苏亮还是不放心的守在门口,很快南阳公主就带着侍来到书房。
看到主母花容失色的样子,苏亮也只能插手叹气摇头,南阳公主连忙撇开侍女,推门进入书房。
此时的萧宝夤坐在书桌后,等到南阳公主进了书房他才说道:
“殿下,我平日里待你如何?”
听到“殿下”的称呼,南阳公主心中一颤,她最了解丈夫的性情,身为前南齐宗室,萧宝夤相当高傲,成婚后在内宅从来不称呼自己“殿下”。
南阳公主也知道丈夫的性格,所以也命令自己的侍女不要称呼自己殿下,平日在府内都以“大娘子”,“国公夫人”来称呼南阳公主。
丈夫突然称呼自己殿下,南阳公主慌张的说道:“夫君这是怎么了?自成婚以来夫君对我极好,皇姐皇妹都羡慕我们夫妻,何故此问?”
萧宝夤说道:“既然如此,殿下为何要害我!?”
“什么?”
萧宝夤突然上前,死死抓住南阳公主的手腕说道:“此番改铸佛钱,宗王公主全部都知情!为何殿下不知?”

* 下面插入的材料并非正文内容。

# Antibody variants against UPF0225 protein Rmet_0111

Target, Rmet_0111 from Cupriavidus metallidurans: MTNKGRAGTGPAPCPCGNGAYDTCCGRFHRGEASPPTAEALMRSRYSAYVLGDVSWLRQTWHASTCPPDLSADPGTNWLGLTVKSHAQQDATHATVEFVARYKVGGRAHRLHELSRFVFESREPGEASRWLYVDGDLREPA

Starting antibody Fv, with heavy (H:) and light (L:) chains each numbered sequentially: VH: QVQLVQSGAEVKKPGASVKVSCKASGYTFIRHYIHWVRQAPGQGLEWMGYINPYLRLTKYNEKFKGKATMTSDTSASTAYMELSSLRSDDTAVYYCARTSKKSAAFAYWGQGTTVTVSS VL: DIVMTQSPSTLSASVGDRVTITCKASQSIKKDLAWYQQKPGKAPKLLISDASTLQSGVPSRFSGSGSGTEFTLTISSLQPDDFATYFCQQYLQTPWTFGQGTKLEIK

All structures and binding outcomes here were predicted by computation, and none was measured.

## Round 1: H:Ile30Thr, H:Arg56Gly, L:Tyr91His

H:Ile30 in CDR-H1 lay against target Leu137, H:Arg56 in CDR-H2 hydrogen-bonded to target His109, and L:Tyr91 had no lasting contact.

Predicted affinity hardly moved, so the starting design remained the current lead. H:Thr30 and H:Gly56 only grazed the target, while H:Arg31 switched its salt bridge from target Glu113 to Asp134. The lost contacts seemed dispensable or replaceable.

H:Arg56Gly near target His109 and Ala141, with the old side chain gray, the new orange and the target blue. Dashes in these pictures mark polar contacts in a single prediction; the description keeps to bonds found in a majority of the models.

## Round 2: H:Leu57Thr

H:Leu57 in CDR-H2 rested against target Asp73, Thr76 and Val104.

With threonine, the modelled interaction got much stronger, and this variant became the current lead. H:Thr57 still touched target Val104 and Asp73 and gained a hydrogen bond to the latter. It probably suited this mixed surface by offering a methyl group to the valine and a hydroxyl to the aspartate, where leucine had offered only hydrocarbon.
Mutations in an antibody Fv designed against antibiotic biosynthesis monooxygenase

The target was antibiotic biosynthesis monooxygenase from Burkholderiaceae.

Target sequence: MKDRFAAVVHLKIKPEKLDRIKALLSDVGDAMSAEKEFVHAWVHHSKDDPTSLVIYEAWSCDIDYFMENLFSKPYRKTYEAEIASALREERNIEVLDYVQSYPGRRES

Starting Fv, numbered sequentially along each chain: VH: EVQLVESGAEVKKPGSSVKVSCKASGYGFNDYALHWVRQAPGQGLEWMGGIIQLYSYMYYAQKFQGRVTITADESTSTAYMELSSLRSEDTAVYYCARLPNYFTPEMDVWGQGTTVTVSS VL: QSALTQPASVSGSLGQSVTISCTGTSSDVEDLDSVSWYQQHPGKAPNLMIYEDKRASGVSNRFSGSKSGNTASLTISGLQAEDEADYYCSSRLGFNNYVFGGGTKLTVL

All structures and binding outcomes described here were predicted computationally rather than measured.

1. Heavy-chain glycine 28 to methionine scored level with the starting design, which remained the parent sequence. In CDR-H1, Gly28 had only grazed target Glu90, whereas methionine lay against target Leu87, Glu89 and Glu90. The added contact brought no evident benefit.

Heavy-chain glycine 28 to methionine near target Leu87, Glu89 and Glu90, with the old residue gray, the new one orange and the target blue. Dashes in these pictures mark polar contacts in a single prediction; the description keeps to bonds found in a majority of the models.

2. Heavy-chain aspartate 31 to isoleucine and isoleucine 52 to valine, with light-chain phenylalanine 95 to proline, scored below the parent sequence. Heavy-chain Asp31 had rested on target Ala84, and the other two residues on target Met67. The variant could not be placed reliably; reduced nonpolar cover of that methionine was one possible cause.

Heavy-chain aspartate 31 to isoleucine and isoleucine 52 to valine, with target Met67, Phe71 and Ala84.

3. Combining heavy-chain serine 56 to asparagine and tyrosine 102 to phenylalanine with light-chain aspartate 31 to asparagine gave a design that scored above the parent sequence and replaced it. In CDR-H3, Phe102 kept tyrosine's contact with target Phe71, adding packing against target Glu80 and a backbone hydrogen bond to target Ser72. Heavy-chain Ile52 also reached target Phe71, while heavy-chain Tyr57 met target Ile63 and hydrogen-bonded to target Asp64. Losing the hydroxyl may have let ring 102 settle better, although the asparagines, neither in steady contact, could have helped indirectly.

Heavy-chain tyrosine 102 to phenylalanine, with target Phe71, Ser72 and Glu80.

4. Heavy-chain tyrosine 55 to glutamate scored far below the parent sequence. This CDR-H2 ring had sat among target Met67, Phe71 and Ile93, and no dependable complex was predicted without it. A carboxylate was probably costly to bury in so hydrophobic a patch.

南阳公主雪白的手腕被萧宝夤勒的出红印,她苦着脸说道:“夫君!这些日子妾身都在潜心礼佛,从未进宫,当真不知啊!”
南阳公主平日里养尊处优,哪里被萧宝夤这样对待过,她梨花带雨的说道:“夫君,您弄疼我了。”
萧宝夤却没有因为妻子求饶而放过,他用力推开南阳公主,甚至将她推倒在软塌上,再次抓住南阳公主的脸说道:“礼佛礼佛!以为我不知道你所求何愿?你是不是要让让我这辈子都幽居洛阳?就和那宋王刘辉一样?”
南阳公主说不出话来,挣扎得捶打软塌,但是萧宝夤依然毫不怜惜的说道:
“自从成婚以来,我从不碰别的女人,更不纳妾,对你也是锦衣玉食供着,可是你至今就生育一子,万一有什么差池,是想要让我萧家血脉断绝吗?”
“如今还要我像那刘辉一样,在后宅伺候你不成?”
南阳公主已经快要窒息,萧宝夤这才松开手来,他擦了擦手说道:“我为了你们元家江山不惜攻打故国,把我逼急了绝不会像刘辉那样软弱!”
说完这些,萧宝夤丢下绢帕直接离开了书房,只留下南阳公主在低声哭泣。